在60年代喧嚣一时的“人口爆炸论”、“人口危机论”、“资源枯竭论”等现代马尔萨斯主义的理论,宣告了人类的末日。而到了70年代中叶以后,世界人口增长速度不是日益上升而是开始下降,甚至连“人口爆炸论”和“人口危机论”所依据的第三世界的人口增长率也在逐步下降。近年来世界人口增长与经济增长的事实宣告了“人口爆炸论”、“人口危机论”和“自然资源枯竭论”的破产。现在人类正胜利地向21世纪迈进。
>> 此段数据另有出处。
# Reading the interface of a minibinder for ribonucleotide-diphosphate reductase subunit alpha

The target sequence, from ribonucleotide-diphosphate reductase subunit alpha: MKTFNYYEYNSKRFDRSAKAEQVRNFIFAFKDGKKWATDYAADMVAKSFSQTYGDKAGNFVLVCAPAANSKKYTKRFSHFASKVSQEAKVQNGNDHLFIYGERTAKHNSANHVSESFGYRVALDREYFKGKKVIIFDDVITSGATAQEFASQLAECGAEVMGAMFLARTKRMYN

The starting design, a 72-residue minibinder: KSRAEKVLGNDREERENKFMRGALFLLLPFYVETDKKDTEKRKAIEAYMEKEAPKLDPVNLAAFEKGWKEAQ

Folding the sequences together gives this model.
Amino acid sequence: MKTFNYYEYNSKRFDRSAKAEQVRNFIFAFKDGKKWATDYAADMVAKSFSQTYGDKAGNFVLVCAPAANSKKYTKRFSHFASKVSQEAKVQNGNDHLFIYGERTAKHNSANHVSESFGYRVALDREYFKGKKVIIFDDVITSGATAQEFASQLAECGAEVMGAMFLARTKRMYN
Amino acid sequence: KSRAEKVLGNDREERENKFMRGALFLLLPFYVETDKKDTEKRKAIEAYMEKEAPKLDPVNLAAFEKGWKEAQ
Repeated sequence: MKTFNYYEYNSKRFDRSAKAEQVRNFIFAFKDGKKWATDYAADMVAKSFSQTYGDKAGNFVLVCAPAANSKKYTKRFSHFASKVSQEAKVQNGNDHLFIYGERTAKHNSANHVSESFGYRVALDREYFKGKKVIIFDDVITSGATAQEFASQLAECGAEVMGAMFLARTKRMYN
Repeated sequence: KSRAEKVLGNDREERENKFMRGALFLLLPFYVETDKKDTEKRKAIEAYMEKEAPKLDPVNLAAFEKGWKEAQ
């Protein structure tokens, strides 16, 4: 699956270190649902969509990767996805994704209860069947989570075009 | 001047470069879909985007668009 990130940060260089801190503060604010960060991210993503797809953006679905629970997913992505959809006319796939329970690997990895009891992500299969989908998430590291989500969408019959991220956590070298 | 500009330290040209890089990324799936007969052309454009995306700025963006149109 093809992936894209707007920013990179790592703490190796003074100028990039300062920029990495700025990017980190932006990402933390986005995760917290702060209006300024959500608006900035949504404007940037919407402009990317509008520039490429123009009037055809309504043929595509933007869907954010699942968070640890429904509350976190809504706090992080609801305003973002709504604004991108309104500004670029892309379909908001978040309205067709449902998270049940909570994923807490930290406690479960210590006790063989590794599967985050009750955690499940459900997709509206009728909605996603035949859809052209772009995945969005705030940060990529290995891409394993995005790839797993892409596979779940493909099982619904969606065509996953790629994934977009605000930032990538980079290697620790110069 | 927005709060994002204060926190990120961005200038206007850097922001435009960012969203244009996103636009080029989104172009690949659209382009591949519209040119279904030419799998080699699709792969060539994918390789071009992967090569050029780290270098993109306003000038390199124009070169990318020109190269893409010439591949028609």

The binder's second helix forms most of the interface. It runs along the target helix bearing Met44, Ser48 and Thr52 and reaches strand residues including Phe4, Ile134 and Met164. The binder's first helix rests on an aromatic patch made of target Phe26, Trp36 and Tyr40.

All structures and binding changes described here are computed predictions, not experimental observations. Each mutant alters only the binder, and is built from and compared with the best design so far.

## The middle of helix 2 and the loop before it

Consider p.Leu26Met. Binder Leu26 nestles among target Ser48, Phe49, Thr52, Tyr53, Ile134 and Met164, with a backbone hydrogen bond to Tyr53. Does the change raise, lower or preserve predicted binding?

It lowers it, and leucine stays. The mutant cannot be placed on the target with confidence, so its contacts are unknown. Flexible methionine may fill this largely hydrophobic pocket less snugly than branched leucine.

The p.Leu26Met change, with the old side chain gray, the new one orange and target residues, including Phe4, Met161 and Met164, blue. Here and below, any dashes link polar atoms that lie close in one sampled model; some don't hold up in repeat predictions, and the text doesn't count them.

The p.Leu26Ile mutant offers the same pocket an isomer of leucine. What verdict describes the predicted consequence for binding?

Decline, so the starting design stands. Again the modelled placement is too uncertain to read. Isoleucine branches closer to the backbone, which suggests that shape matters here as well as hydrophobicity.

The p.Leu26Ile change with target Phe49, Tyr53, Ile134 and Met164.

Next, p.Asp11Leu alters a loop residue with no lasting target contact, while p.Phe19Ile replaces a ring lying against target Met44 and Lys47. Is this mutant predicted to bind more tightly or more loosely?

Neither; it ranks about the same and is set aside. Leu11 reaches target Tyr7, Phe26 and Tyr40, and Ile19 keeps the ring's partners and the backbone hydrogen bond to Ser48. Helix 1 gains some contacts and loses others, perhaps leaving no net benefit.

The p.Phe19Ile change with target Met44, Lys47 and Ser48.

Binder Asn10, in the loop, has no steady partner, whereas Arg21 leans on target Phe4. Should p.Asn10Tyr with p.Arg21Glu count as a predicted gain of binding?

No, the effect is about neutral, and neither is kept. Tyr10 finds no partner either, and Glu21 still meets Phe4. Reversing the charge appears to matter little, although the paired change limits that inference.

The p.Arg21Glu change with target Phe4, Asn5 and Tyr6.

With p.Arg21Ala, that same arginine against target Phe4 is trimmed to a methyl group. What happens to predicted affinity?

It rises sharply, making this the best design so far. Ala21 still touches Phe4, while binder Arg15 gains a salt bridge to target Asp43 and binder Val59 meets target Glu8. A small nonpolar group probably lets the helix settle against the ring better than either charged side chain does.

此外,在现代西方人口学说中还有所谓的“人口转变论”、“人口零增长论”和“适度人口论”等。这些理论一样,无非是想从人口的规模、水平、速度找出一个人口再生产的规律,然后对这个规律作出有利于资本主义制度的解释,在本质上与马尔萨斯主义是一致的。
??马尔萨斯的门徒——凯恩斯
随着工业文明的发展,西方人口增长速度减缓下来了。19世纪中叶以后,死亡率降低,出生率开始显著下降。这就是所谓的人口革命的人口现象。于是西方的经济学家们担心人口资源不久是否会发生枯竭;为了经济发展,人口是否反而有增长之必要。这样就要求以强调人口动态方面的人口论来代替强调人口黑暗面的马尔萨斯理论。凯恩斯主义是这种趋势的产物。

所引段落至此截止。